Godfrey’s ability to win the friendship, trust and admiration of such luminaries was unsurprising, for he was a deeply sociable man, a bon vivant, a superb raconteur and – as all of that indicates – great fun to be around. To the RAI’s great good fortune, on returning from Washington in the 1970s he and his wife Hilary chose to make their home in west Oxfordshire. For many years, he would commute into London on the Cotswold Line, but then he became director of Oxford’s Reuters Institute for the Study of Journalism, on Norham Gardens.  When the RAI opened – just across the Parks from the Reuters Institute – Godfrey became a regular and greatly valued friend. During these early years, the History Faculty ran a Special Subject on the ‘Great Society’ era, and its classes at the RAI would conclude each December with a guest appearance by Godfrey, who would reminisce about his two interviews with Martin Luther King, about covering Freedom Summer in Mississippi, and about what it was like to have Robert Kennedy as a drinking buddy.

If conviviality was one of Godfrey Hodgson’s defining traits, then it was nowhere more evident than in the delight that he took in being surrounded by young people such as these Special Subject finalists – not just because they felt awed to be in his presence (although that was probably part of it!) but because he relished the privilege of exchanging ideas as well as memories with undergraduate and postgraduate students.
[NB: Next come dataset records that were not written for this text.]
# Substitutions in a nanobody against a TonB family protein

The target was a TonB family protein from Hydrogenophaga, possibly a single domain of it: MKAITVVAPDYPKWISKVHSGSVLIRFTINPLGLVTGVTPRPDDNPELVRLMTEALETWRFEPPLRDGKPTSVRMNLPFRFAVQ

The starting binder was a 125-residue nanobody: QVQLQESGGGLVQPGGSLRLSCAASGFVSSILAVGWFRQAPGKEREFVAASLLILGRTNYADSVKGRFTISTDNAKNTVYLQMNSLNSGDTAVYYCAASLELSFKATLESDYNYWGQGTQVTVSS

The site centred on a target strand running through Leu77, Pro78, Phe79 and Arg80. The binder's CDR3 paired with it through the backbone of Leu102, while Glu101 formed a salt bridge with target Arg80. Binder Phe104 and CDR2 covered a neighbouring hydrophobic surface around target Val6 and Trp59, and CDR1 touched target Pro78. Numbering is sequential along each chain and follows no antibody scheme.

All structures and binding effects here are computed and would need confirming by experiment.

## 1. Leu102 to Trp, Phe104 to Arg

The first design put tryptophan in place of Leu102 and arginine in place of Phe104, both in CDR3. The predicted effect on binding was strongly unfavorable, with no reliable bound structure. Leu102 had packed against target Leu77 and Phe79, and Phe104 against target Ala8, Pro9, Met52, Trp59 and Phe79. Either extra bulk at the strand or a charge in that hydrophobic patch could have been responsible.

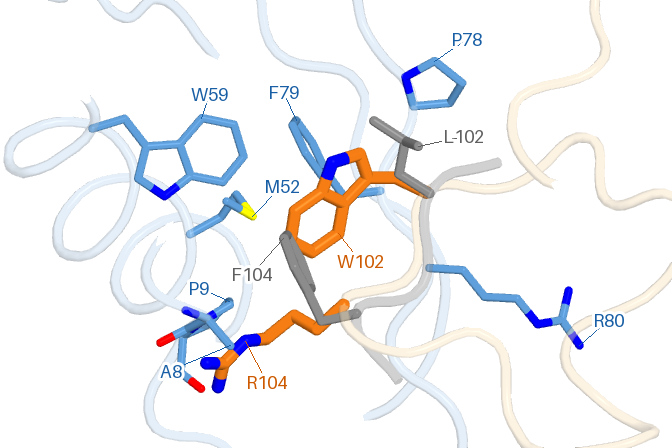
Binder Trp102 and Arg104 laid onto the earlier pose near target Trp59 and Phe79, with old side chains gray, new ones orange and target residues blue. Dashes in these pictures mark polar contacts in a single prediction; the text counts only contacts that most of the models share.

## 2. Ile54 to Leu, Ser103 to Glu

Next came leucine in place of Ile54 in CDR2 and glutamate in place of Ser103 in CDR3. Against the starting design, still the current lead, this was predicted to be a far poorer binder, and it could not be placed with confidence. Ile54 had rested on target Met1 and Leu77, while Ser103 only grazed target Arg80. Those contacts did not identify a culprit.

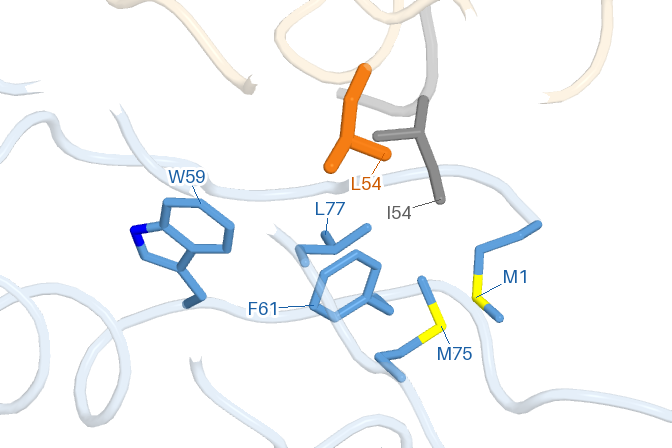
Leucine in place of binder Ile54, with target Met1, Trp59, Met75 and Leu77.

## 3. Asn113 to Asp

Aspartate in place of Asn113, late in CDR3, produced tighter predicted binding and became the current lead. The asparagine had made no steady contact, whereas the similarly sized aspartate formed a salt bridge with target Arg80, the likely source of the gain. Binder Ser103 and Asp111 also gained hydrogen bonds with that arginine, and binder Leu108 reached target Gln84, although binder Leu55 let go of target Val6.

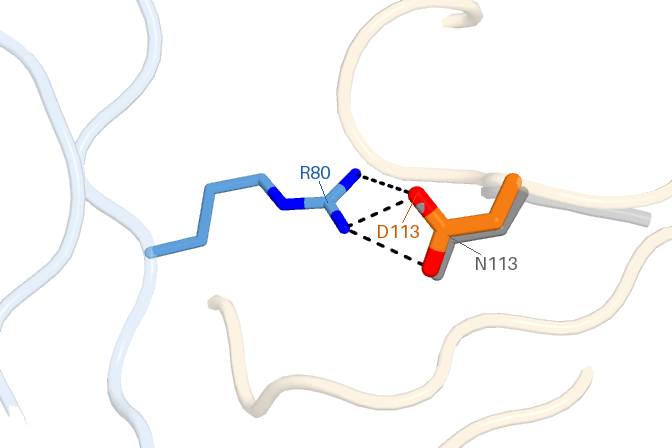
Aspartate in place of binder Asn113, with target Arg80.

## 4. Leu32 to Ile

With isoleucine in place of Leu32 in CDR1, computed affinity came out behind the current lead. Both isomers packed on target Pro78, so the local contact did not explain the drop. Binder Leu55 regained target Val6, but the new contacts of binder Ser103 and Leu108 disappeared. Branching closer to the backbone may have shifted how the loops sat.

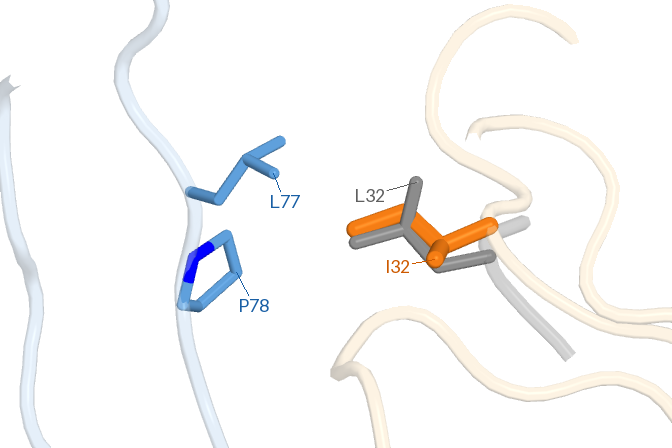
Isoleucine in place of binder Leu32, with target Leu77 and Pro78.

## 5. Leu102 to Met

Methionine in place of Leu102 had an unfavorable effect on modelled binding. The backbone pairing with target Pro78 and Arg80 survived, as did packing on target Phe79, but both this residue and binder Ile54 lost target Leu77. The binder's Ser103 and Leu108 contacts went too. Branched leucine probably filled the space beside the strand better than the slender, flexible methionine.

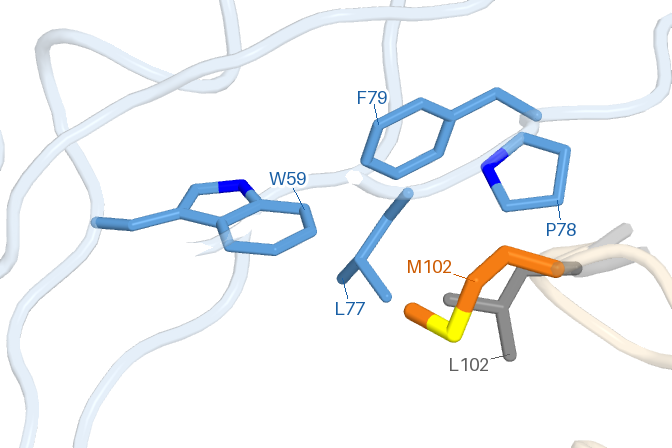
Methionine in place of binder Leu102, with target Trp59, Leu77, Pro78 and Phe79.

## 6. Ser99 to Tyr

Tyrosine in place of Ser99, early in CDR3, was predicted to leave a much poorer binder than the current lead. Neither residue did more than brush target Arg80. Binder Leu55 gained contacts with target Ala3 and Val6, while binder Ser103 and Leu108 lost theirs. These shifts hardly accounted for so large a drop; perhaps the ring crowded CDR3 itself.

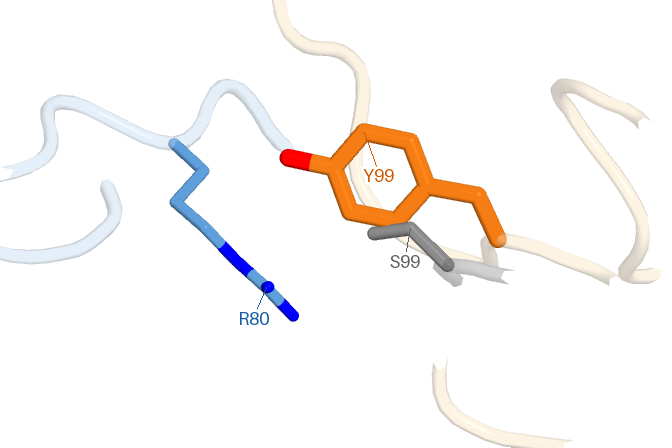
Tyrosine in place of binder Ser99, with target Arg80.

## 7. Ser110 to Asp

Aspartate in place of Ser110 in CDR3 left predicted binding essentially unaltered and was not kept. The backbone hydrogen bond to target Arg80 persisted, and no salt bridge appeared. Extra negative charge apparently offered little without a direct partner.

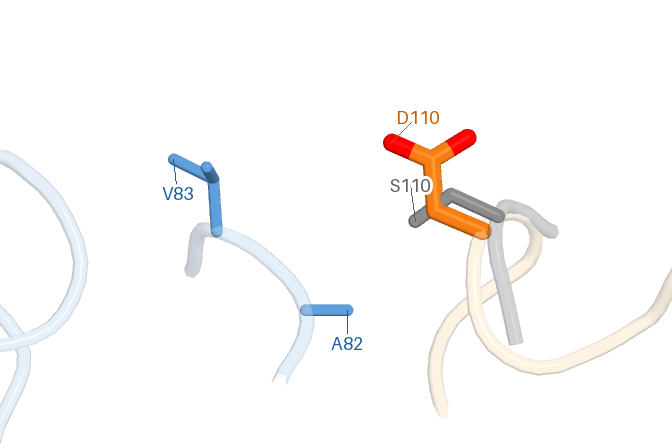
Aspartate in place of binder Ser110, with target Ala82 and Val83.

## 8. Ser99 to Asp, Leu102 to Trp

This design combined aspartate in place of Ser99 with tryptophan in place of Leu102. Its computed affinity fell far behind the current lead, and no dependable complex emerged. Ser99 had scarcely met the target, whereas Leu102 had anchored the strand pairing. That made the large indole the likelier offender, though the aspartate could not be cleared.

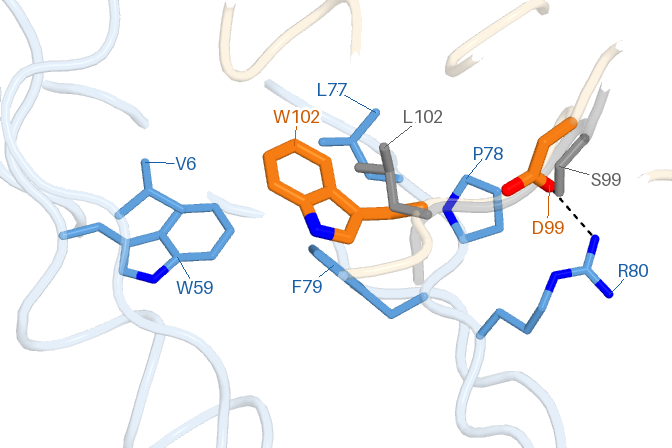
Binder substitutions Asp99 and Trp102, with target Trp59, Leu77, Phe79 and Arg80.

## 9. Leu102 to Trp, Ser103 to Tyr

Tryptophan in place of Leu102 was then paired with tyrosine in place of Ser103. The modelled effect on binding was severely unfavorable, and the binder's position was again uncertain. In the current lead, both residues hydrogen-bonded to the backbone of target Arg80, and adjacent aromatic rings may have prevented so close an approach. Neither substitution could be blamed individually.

It was partly in recognition of the value of these associations, not just to these students but to the RAI as an institution, that the Institute in 2009 elected Godfrey to be a Distinguished Fellow, and named one of its teaching rooms in his honour.
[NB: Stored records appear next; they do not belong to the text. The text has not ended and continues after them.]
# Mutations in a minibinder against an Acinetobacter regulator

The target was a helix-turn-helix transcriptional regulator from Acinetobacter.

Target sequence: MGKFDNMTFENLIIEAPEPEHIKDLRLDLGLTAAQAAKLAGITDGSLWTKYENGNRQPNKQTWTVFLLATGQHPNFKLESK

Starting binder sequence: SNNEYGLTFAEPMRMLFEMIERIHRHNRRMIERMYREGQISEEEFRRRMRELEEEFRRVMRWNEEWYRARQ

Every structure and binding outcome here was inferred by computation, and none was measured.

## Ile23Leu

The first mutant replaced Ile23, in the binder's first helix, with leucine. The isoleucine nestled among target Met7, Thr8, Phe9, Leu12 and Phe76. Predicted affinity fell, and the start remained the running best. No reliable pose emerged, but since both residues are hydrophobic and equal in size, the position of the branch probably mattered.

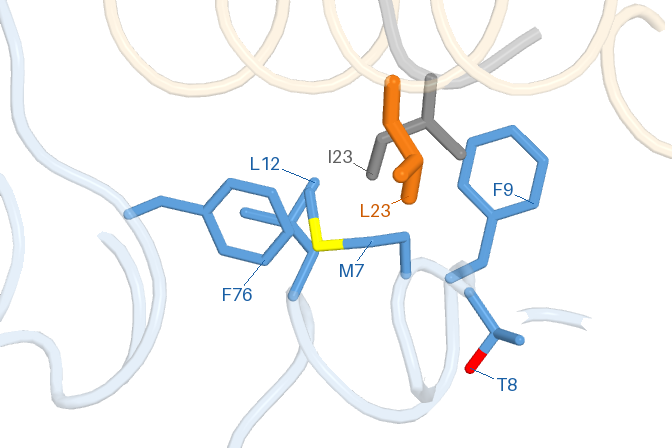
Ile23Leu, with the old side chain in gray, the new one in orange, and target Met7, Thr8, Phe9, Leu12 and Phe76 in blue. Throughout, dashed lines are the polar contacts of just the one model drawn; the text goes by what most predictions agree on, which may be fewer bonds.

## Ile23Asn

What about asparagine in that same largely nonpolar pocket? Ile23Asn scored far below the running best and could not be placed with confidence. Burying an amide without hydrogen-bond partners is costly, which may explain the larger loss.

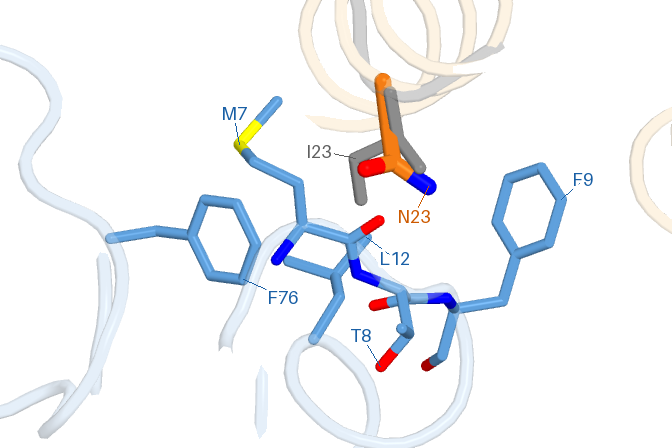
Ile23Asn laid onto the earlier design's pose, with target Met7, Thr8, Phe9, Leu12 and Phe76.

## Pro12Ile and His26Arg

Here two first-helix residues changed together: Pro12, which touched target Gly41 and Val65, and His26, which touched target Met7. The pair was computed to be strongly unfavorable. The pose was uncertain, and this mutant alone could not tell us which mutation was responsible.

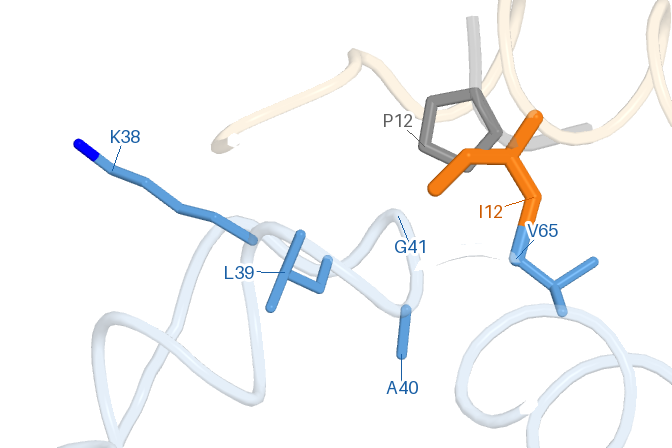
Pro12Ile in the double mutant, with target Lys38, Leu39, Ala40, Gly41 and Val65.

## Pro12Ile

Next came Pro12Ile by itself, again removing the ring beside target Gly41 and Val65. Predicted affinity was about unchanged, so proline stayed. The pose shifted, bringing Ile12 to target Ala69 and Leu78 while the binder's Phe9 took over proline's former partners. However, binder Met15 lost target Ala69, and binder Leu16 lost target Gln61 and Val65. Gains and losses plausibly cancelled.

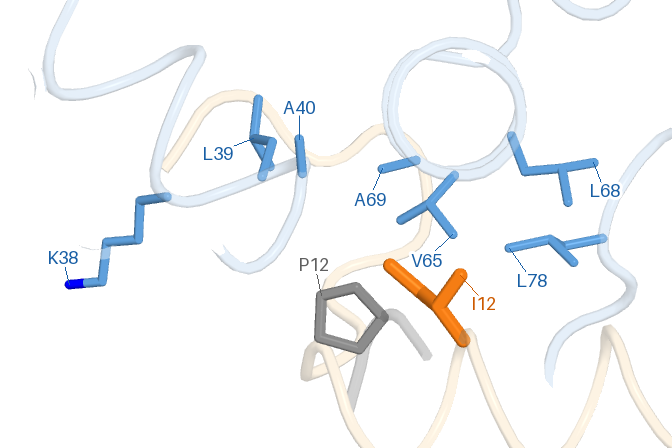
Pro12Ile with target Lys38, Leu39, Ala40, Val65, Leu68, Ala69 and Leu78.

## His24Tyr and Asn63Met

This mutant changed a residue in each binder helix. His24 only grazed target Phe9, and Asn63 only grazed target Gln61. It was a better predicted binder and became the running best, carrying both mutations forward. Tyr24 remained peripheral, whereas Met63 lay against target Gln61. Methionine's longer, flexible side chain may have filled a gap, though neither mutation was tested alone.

Additionally, and particularly during the directorship of Nigel Bowles, Godfrey’s distinguished and erudite presence enhanced all manner of RAI seminars and conferences, while the appreciative reaction of visitors such as Dan Rather and James T. Patterson reinforced one’s already clear sense that he was our most eminent and widely known Americanist. During the past few years, ill-health increasingly limited his appearances, but his refusal to yield to it – his indomitability – was impressive. Holed up in the John Radcliffe Hospital for several months, he and the publisher Jon Carpenter (a friend and neighbour) hatched the idea of a short book that he could write without extensive research – a lyrical tribute to the River Evenlode, near which he had lived (in Chastleton, Chilson, Finstock, and finally Charlbury) for some four decades.
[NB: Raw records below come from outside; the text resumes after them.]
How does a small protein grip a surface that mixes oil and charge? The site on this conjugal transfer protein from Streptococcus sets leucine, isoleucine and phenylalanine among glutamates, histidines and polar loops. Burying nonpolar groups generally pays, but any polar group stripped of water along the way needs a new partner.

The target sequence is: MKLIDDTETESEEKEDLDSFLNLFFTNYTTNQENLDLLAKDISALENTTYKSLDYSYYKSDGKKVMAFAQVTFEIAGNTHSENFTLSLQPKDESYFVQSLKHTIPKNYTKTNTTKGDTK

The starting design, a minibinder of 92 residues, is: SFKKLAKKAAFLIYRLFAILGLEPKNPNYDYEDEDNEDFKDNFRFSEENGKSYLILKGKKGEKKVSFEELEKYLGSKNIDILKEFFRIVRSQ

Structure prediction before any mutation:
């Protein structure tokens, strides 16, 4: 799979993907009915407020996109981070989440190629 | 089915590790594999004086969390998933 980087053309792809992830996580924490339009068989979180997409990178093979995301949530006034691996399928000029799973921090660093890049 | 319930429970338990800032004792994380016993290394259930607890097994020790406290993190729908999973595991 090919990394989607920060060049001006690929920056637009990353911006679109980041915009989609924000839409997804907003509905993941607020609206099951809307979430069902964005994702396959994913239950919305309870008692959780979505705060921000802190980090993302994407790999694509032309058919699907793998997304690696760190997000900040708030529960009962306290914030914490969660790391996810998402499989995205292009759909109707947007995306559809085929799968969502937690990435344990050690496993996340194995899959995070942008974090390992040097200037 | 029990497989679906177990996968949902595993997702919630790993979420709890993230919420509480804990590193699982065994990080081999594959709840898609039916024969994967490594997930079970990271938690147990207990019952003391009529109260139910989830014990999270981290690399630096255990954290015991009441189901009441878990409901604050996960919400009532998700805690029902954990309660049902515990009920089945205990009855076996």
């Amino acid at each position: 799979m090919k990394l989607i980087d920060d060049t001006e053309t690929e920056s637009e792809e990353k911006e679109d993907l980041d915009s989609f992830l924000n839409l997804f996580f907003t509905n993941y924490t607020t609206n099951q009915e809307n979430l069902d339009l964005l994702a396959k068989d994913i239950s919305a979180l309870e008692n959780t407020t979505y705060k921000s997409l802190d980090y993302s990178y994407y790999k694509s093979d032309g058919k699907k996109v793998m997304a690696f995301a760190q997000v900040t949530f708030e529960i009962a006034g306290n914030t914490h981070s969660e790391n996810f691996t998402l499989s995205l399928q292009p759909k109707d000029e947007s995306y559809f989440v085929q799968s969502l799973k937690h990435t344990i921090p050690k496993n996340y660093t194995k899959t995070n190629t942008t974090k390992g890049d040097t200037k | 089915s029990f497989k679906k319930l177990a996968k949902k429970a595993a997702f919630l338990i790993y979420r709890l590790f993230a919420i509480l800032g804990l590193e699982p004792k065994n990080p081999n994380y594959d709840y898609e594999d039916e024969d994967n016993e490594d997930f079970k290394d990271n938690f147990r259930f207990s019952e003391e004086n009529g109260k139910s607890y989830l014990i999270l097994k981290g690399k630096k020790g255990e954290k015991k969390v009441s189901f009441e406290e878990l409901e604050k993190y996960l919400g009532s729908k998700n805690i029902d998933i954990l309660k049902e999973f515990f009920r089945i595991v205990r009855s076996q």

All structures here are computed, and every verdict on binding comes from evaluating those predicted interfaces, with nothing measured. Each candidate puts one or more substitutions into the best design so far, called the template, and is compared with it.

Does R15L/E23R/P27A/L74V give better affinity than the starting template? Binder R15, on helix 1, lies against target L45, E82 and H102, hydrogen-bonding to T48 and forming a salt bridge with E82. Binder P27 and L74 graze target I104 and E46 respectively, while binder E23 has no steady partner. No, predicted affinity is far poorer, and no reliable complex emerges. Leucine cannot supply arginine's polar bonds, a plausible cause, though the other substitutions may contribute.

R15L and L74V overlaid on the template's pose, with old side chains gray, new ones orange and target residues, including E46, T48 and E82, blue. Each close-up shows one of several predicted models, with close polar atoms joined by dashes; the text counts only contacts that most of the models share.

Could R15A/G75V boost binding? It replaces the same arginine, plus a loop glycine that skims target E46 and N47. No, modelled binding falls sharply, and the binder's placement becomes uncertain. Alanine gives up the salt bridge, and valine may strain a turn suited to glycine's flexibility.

Appropriately enough, Godfrey Hodgson’s final appearance at the RAI as a speaker came in 2016 when he keynoted a graduate conference about the career of Daniel Patrick Moynihan, attended by “Pat’s” daughter, Maura. (It was appropriate not only because of Godfrey’s long association with Moynihan but because the ex-Senator’s final endeavour before going into hospital for his final illness in 2003 had been to embark on a retirement tribute to Godfrey.) A sparkling event all round, the graduate organisers found it most notable for a bibulous and protracted lunch with Godfrey at Brown’s. Failing to persuade them to partake of a cocktail, he considered it a minor triumph when his abstemious confreres at least agreed to take some wine. Dan, Louisa and Paddy were rewarded with one of the great privileges of their graduate careers – two hours of reminiscences and witticisms from a master raconteur – one who had had the great good fortune to observe American history and politics at close quarters for six decades, and who – more than merely wishing to share his good fortune – greatly relished any opportunity to learn from academic colleagues who in different ways had been ploughing the same furrow.

Godfrey Hodgson will be enormously missed by his legions of friends and admirers. The RAI will never cease to be grateful for his many acts of generosity towards it, which included lodging his papers in the Vere Harmsworth Library, and for his role in its early development.